The photographs here were taken during six months in Africa driving on a road trip, eight and a half thousand miles across eighteen countries from Marrakech to Cape Town. I was there working for an Irish technology company shooting video for their marketing content, finishing April 24. The presentation is chronological & southerly, starting in Gatwick airport.
My approach was to produce an unscripted visual study, with scenes determined by the roads driven and time available, which was not dedicated to my photography and [so] often compromised. Six am starts and multiple different beds in a week were common. Sometimes there were bed bugs and middle of the night ‘disturbances’. And occasionally crisp white sheets, room service & frosty air conditioning. The discombobulating circumstances have inevitably caused the outputs to present a degree of chaos to viewers surrounding time and place and that the pictures variability can look like that of different photographers. The truth is that travelling fast and slow through great distances, I didn’t necessarily know literally or metaphorically what would happen next. And that I like the resulting scatter gun narrative, for its faithful resonance with what was going on behind the camera.
The intention was to produce pictorial ‘lyrical’ documentary, to try and capture the individual atmosphere of the mise en scènes as well as a photographic representation as would mitigate postcolonial / Eurocentric subjectivity. The pictures are sometimes raw, quite formal, candid or deadpan, telling stories about the land, patterns, structures, mood and people. The aim is to convey the powerful effects of the heat, light and time, while challenging stereotypes with localised glimpses that engaged me as an outsider with questions about, for example economics, race and identity.
There’s no hierarchy or boundary of subject matter. Themes include beauty, banality and occasional inchoate danger. The selection here is taken from a portfolio of three hundred offering layered complexity, sometimes well camouflaged behind an ambiguous aesthetic.

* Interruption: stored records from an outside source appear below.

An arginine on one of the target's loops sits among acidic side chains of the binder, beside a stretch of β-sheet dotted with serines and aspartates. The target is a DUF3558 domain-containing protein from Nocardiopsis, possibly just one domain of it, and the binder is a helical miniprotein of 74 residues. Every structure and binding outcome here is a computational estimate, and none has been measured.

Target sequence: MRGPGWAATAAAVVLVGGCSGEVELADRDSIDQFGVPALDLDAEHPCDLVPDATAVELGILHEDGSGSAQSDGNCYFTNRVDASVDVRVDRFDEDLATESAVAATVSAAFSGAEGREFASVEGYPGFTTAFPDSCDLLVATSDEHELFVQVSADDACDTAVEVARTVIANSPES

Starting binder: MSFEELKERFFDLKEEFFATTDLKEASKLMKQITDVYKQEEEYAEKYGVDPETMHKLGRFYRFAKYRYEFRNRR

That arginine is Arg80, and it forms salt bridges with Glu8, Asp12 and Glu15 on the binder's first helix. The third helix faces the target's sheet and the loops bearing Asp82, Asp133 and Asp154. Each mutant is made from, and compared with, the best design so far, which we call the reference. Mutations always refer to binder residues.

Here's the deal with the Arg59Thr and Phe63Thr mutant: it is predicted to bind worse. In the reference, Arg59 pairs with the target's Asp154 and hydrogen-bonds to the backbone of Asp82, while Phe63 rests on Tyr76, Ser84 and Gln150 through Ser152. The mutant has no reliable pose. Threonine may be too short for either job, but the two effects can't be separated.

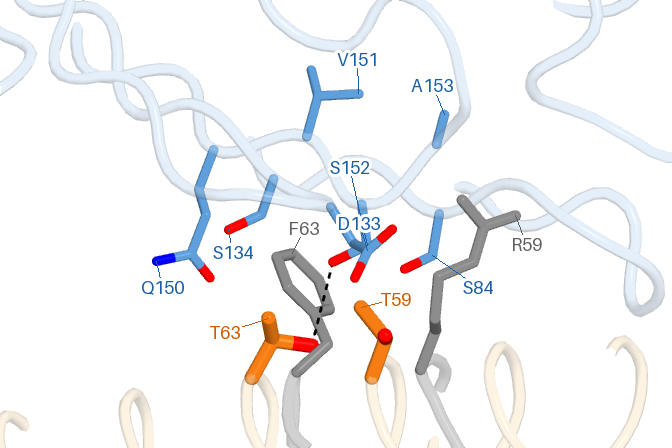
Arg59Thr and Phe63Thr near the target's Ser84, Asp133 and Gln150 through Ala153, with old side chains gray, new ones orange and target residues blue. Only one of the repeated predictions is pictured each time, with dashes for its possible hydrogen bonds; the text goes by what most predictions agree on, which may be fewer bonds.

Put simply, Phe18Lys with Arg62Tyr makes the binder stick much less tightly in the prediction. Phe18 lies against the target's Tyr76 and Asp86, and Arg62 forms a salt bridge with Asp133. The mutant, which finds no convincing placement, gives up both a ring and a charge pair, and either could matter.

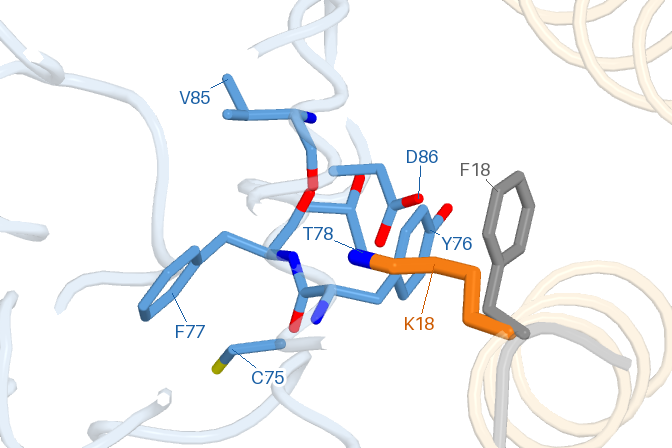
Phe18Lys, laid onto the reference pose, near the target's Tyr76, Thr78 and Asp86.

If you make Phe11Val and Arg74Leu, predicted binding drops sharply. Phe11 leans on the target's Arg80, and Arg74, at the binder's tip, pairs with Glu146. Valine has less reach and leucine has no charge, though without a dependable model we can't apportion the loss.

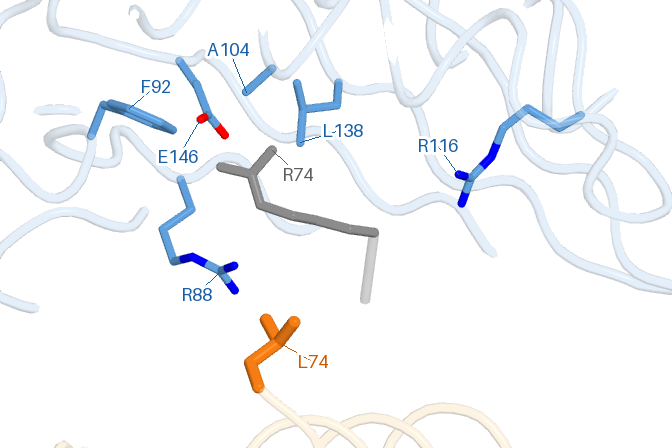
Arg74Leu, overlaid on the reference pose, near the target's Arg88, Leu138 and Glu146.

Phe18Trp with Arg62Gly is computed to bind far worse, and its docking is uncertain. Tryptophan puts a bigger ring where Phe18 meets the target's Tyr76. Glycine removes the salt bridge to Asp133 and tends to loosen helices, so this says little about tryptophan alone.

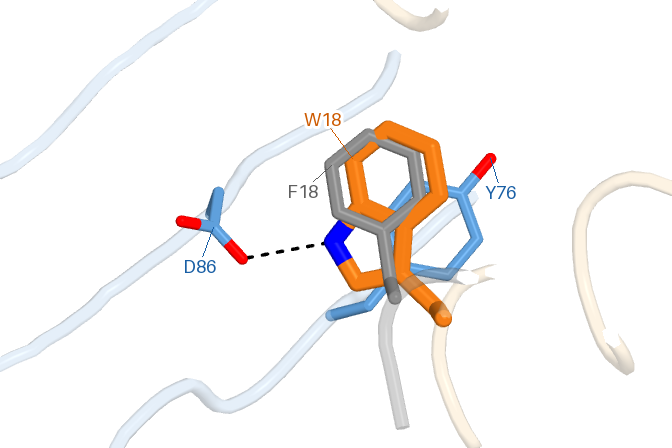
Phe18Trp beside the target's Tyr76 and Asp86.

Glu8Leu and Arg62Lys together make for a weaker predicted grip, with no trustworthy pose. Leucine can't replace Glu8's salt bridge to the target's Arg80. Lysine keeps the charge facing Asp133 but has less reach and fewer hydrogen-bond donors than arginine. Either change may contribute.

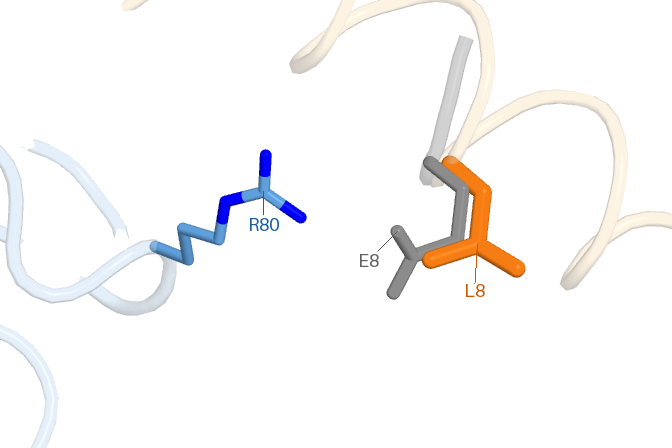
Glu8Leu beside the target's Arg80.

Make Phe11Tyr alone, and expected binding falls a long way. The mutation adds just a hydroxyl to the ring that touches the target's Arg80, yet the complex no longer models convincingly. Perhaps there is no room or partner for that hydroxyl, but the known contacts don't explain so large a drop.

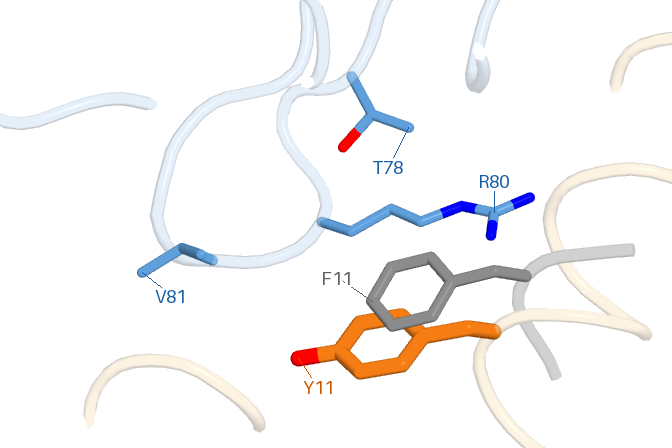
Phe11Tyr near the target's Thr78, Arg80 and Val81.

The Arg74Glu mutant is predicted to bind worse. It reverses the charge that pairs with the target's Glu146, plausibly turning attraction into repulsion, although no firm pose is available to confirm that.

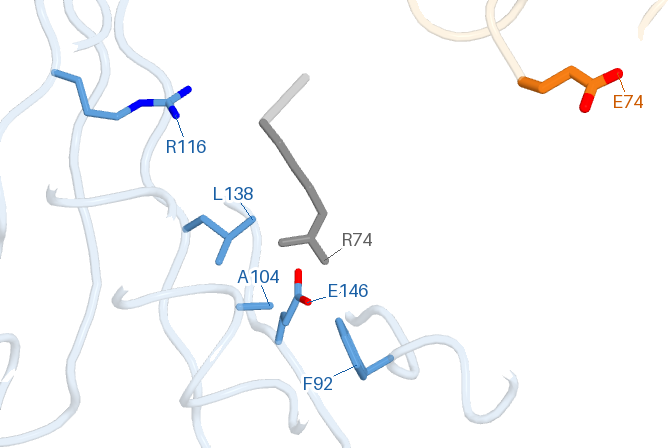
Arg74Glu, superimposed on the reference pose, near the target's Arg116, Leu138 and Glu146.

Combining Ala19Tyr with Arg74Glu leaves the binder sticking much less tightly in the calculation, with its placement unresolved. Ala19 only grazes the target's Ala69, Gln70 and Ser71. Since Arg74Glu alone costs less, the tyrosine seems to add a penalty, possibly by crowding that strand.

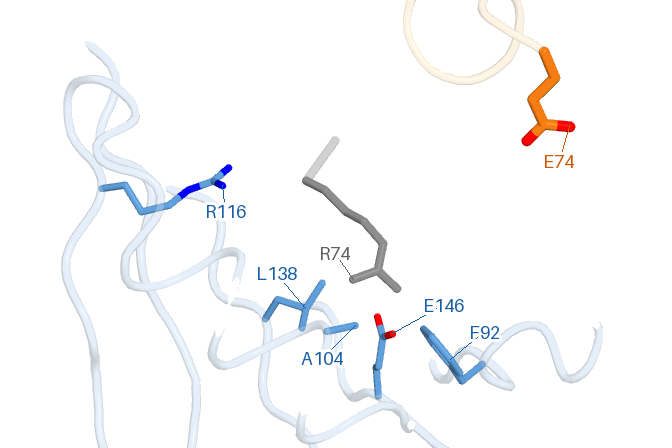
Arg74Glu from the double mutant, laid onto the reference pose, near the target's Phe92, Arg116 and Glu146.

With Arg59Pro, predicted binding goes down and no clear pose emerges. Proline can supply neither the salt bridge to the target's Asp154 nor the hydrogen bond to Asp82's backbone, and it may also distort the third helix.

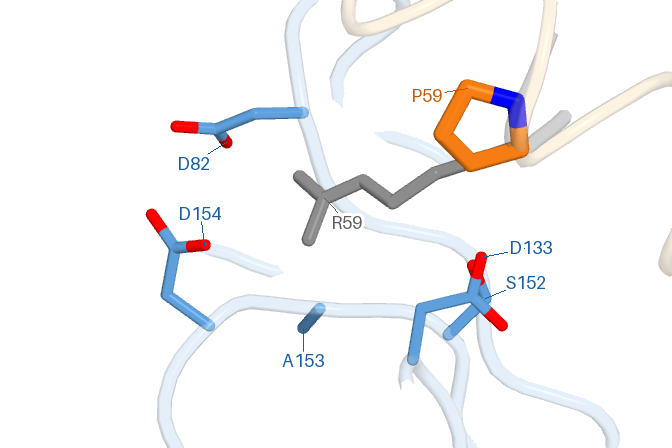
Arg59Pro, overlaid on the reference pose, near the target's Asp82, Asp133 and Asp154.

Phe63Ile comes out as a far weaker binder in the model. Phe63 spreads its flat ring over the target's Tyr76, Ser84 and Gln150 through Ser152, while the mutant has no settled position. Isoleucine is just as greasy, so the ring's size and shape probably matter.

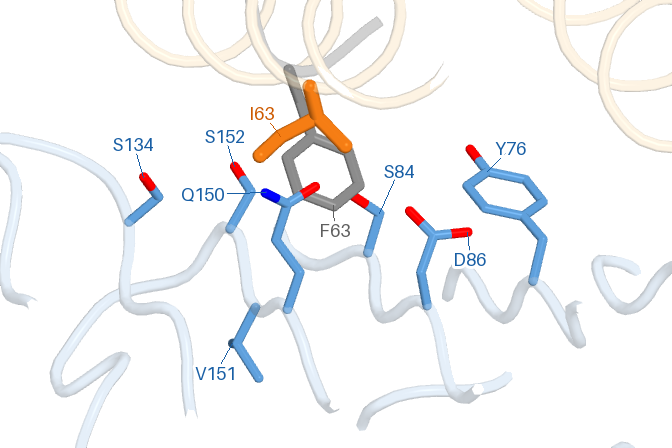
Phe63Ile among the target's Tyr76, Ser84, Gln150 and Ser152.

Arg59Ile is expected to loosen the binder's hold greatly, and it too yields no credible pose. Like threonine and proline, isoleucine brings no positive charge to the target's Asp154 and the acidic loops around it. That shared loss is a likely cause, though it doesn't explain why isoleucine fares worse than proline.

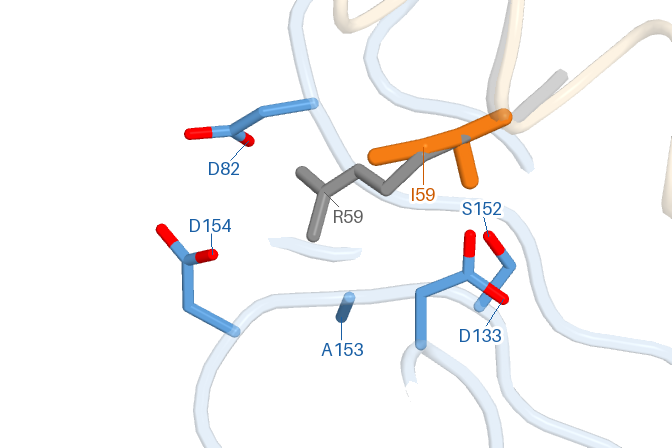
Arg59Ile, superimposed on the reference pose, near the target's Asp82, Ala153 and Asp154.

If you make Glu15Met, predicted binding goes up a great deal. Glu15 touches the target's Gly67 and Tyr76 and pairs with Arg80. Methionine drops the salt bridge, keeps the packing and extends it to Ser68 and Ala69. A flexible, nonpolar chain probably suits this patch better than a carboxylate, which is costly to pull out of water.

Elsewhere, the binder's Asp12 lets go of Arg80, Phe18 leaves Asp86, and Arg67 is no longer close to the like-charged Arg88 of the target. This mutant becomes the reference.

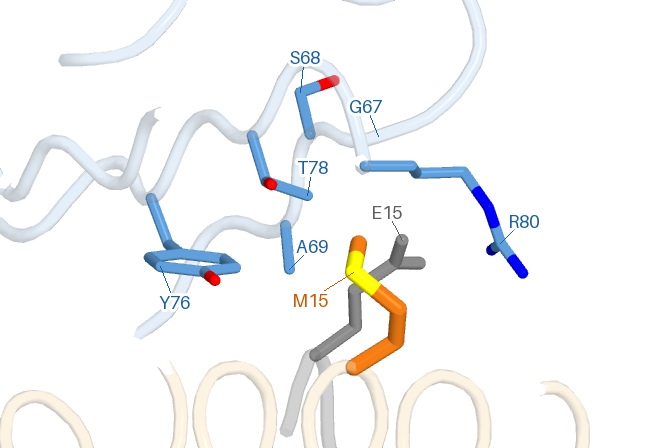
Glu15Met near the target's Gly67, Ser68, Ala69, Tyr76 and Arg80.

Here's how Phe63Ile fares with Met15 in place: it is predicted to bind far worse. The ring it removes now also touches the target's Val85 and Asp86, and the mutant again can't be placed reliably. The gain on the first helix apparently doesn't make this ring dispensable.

The writing is a response to the philosophical journey that resulted from Being There, in Africa on the road, not vicariously – watching TV, or reading another’s account, but ‘IRL’. Initially I was struck by the haptic visceral impact. A second wave of philosophical and epistemological discovery hit me later, at home, when considering what can, and what are perhaps the limits of what is reliable to say about Africa as a white European man, with a camera.
The idea of this book is to explore and provoke reflection upon how contemporary imagery in art, media and increasingly Ai combine to shape our perception of reality, and [to] question the contentious concept of photographic authenticity. Ideally, I want to provoke imagination about what lies beyond the viewfinder’s frame and reflection about Africa today, in the present, the now.